◆ What is being asked ◆
The answer should be each line from the entries below that has the word "flat" in it.
(Beginning of Dataset entries)
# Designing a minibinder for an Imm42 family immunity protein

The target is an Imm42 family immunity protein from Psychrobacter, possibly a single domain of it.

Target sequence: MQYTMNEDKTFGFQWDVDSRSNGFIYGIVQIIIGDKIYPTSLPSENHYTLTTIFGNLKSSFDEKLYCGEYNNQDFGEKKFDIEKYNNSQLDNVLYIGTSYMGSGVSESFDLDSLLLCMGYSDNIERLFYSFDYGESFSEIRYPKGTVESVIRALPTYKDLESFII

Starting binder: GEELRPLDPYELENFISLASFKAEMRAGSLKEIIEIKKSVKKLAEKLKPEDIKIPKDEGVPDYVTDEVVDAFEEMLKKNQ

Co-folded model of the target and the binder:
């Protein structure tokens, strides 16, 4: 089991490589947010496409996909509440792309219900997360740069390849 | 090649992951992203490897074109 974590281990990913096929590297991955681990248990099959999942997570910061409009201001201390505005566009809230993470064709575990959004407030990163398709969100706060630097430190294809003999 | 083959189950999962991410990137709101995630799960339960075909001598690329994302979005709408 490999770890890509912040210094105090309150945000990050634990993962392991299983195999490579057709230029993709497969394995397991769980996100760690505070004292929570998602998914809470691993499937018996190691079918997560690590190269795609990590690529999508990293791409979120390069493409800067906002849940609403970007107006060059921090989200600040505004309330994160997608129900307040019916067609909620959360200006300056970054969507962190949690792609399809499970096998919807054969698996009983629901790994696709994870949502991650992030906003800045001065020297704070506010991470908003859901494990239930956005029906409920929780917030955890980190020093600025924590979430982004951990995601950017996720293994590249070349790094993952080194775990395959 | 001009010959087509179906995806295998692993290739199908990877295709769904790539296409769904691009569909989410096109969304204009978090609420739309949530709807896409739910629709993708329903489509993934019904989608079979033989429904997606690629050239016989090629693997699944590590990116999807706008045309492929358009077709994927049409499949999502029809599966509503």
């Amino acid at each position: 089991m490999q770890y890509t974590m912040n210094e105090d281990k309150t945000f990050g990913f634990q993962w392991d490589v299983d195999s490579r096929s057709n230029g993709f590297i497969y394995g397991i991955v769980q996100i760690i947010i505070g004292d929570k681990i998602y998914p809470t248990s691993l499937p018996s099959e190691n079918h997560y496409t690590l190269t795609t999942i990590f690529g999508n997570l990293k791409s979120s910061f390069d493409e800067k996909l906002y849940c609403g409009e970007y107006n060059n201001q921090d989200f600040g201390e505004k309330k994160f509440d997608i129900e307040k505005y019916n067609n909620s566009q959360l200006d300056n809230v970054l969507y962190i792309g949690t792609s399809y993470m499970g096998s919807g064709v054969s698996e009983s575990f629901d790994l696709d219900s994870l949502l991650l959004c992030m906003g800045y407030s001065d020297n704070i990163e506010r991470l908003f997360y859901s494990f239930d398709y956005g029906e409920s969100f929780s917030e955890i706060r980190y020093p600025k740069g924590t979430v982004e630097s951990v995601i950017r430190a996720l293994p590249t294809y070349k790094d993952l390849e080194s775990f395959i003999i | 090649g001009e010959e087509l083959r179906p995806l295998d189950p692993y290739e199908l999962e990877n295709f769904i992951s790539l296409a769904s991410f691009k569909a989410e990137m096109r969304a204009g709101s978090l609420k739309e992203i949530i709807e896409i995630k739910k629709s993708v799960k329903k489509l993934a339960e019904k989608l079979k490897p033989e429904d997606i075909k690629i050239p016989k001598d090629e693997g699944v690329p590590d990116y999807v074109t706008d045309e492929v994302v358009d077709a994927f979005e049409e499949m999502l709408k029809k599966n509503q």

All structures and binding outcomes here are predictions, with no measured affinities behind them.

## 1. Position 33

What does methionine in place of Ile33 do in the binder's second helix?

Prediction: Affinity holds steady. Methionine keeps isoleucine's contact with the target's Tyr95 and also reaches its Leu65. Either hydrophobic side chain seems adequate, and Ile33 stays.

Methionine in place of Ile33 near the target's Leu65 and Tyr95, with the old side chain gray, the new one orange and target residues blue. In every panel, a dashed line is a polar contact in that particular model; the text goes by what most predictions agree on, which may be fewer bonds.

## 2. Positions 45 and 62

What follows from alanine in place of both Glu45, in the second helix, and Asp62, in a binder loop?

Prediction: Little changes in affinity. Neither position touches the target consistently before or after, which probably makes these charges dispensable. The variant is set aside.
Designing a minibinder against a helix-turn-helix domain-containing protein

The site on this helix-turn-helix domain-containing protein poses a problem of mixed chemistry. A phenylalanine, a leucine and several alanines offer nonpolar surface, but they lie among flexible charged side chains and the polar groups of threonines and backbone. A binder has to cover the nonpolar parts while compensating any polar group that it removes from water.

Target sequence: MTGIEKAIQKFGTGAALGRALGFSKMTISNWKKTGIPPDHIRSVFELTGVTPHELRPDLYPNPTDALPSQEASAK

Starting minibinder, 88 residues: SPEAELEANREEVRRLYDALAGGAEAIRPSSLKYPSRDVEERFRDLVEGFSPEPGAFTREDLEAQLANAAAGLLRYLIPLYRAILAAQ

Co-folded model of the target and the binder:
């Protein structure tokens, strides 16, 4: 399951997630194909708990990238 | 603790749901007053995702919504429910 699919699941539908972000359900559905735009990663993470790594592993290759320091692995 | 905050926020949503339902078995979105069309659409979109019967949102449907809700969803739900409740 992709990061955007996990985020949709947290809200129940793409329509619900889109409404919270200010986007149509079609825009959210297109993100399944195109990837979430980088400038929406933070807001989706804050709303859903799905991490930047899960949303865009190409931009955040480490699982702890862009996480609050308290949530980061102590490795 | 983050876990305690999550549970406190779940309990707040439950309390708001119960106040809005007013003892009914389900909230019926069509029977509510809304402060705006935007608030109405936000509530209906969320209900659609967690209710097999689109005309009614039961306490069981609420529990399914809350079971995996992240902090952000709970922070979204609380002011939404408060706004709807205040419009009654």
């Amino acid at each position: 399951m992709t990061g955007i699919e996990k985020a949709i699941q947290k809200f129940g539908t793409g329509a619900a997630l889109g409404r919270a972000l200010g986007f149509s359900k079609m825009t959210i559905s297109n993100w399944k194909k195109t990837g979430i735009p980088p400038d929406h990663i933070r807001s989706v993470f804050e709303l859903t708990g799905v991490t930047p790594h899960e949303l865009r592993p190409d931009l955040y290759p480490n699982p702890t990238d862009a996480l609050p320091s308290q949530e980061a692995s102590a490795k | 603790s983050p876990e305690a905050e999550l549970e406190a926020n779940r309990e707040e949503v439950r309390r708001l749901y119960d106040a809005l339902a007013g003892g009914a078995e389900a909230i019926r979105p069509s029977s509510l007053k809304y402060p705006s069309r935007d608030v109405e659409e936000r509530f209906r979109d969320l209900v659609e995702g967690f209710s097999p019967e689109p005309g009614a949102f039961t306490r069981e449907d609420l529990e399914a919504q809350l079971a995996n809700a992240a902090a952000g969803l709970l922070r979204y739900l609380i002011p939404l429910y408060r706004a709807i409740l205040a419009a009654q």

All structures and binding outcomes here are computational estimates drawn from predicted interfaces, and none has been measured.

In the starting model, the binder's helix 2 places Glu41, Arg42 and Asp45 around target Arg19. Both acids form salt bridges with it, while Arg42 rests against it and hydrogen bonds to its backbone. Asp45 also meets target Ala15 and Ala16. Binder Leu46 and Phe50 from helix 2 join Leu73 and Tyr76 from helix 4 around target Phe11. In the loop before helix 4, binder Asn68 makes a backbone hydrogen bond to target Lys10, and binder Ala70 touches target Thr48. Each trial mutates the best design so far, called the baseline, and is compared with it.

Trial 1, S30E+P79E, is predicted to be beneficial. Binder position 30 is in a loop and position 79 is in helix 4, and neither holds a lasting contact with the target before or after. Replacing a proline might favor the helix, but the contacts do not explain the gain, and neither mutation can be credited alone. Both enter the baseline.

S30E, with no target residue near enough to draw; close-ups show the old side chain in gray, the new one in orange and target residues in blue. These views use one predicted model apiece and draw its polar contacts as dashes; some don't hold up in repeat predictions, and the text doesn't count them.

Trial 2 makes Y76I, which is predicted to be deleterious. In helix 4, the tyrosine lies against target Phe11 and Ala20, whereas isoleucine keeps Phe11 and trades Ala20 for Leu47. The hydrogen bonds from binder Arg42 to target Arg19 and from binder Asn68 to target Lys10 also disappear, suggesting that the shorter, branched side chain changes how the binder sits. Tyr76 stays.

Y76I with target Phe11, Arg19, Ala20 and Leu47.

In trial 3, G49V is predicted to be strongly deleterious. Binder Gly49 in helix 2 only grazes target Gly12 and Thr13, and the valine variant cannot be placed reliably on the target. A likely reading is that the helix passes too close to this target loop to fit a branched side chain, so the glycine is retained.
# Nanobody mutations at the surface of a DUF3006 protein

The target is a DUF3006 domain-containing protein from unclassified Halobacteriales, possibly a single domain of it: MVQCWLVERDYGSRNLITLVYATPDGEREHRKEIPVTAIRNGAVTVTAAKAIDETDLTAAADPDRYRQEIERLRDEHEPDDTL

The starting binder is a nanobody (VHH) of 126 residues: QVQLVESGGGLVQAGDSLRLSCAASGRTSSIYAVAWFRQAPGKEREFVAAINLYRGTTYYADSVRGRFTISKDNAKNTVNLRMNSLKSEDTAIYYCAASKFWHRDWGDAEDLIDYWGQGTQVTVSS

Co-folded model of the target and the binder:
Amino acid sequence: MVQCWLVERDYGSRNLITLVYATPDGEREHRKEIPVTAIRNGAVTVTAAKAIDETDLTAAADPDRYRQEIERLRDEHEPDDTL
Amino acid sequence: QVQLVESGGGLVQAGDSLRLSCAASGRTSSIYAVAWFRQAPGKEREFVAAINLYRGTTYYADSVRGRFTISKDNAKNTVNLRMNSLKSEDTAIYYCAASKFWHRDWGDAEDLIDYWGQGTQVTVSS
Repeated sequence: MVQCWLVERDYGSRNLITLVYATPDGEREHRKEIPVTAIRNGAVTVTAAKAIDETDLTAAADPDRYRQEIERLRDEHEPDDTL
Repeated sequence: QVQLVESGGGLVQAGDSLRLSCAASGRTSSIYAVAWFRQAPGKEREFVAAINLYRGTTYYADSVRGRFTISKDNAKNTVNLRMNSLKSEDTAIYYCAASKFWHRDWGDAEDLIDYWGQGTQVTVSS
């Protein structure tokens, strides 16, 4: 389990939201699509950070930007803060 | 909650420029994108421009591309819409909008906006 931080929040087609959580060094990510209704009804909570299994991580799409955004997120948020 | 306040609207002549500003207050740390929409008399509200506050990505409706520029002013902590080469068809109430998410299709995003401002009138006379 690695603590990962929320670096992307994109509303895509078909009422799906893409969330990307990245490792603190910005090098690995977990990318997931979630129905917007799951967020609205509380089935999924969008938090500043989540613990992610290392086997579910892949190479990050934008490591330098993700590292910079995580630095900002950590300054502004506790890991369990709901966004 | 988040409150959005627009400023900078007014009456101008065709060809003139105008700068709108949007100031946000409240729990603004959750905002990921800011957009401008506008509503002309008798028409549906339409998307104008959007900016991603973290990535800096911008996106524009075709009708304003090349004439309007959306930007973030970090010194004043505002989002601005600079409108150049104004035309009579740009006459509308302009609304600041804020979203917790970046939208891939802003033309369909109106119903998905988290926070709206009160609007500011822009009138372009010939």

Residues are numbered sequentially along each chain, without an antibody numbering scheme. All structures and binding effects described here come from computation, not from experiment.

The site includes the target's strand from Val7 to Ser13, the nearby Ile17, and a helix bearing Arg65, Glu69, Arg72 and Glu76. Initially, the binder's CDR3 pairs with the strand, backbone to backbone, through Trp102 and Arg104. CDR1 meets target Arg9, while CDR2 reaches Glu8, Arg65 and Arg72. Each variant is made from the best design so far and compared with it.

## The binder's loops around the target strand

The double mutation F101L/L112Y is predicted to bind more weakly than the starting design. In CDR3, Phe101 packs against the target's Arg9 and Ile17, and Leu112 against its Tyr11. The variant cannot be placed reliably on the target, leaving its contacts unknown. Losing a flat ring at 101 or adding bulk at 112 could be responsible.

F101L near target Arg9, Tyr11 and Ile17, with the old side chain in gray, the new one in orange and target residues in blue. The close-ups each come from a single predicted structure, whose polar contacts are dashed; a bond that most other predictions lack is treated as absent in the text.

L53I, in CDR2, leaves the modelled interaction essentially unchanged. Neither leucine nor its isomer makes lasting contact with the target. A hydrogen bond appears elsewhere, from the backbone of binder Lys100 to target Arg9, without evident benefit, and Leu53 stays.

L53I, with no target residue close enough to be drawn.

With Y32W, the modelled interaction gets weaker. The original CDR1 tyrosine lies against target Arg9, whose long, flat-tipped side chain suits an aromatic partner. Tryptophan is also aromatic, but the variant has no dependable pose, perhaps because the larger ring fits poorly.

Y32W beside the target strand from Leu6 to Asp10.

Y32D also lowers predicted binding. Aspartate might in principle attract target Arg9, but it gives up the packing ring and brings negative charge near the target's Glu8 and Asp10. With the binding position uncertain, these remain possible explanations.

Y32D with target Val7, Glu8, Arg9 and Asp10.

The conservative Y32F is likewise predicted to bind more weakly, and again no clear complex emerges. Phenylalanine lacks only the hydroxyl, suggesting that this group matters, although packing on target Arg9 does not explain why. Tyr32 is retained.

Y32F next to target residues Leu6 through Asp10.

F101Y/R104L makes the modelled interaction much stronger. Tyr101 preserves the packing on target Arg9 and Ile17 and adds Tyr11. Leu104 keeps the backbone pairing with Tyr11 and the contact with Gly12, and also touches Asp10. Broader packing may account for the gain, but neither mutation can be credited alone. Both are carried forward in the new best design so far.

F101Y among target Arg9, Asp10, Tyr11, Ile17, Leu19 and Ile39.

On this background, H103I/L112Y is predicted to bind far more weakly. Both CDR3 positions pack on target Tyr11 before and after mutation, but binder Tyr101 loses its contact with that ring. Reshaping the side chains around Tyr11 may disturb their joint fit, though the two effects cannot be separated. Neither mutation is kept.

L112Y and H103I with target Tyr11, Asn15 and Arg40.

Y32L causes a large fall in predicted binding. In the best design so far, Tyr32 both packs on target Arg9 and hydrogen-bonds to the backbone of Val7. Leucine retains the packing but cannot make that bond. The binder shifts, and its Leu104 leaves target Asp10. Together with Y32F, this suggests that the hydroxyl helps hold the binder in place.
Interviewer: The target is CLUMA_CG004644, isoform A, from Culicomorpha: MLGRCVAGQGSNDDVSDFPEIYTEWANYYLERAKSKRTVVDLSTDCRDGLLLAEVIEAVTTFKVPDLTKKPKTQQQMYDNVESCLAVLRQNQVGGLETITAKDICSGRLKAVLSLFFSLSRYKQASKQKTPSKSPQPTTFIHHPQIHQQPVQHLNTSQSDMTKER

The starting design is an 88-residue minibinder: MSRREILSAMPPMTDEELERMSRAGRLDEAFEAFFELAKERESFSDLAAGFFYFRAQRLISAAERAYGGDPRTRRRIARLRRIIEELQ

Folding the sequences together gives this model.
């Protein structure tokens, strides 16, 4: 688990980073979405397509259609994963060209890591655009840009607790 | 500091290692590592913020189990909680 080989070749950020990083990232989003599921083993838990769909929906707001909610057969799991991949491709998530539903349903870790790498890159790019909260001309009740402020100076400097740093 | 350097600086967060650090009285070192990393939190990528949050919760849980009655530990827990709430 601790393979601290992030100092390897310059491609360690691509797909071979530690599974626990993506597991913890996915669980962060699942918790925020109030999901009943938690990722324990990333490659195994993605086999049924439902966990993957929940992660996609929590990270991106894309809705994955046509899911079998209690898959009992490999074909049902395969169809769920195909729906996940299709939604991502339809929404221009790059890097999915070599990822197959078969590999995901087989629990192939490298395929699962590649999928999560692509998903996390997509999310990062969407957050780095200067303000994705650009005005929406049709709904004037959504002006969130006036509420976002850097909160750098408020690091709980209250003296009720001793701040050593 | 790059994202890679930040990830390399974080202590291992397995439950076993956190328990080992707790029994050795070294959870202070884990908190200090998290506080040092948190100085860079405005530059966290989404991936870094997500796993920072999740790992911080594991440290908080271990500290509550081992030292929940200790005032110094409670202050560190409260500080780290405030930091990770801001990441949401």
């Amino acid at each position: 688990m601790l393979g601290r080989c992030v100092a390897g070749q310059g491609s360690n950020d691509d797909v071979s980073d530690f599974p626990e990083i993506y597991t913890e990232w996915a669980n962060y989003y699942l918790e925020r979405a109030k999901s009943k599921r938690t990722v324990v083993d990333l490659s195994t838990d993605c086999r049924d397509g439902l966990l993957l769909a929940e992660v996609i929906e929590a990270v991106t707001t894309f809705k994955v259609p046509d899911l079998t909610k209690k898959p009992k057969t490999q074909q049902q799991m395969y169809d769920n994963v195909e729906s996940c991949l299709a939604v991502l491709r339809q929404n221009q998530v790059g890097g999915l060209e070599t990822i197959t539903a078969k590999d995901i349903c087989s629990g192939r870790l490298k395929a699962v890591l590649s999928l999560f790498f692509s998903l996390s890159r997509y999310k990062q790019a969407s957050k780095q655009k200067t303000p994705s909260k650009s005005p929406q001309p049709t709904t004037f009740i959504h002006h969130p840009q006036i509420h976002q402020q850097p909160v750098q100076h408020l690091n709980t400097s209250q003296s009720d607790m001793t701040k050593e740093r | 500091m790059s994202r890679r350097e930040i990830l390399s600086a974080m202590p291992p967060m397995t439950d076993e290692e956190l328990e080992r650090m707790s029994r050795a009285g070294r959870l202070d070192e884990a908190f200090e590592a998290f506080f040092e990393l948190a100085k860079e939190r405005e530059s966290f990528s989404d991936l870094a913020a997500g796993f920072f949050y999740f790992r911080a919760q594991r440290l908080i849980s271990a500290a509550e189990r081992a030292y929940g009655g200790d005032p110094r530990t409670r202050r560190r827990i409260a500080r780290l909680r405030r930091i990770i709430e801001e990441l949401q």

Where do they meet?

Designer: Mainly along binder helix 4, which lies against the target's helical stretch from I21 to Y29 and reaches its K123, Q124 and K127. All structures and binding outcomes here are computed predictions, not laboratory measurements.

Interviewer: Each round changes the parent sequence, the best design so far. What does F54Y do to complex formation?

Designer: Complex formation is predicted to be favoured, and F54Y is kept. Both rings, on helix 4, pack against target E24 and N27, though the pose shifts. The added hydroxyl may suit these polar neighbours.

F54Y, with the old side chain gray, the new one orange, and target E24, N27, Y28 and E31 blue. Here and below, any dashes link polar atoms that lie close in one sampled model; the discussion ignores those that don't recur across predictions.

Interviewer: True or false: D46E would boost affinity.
(End of Dataset entries)
◆ Task solution ◆
The double mutation F101L/L112Y is predicted to bind more weakly than the starting design. In CDR3, Phe101 packs against the target's Arg9 and Ile17, and Leu112 against its Tyr11. The variant cannot be placed reliably on the target, leaving its contacts unknown. Losing a flat ring at 101 or adding bulk at 112 could be responsible.
With Y32W, the modelled interaction gets weaker. The original CDR1 tyrosine lies against target Arg9, whose long, flat-tipped side chain suits an aromatic partner. Tryptophan is also aromatic, but the variant has no dependable pose, perhaps because the larger ring fits poorly.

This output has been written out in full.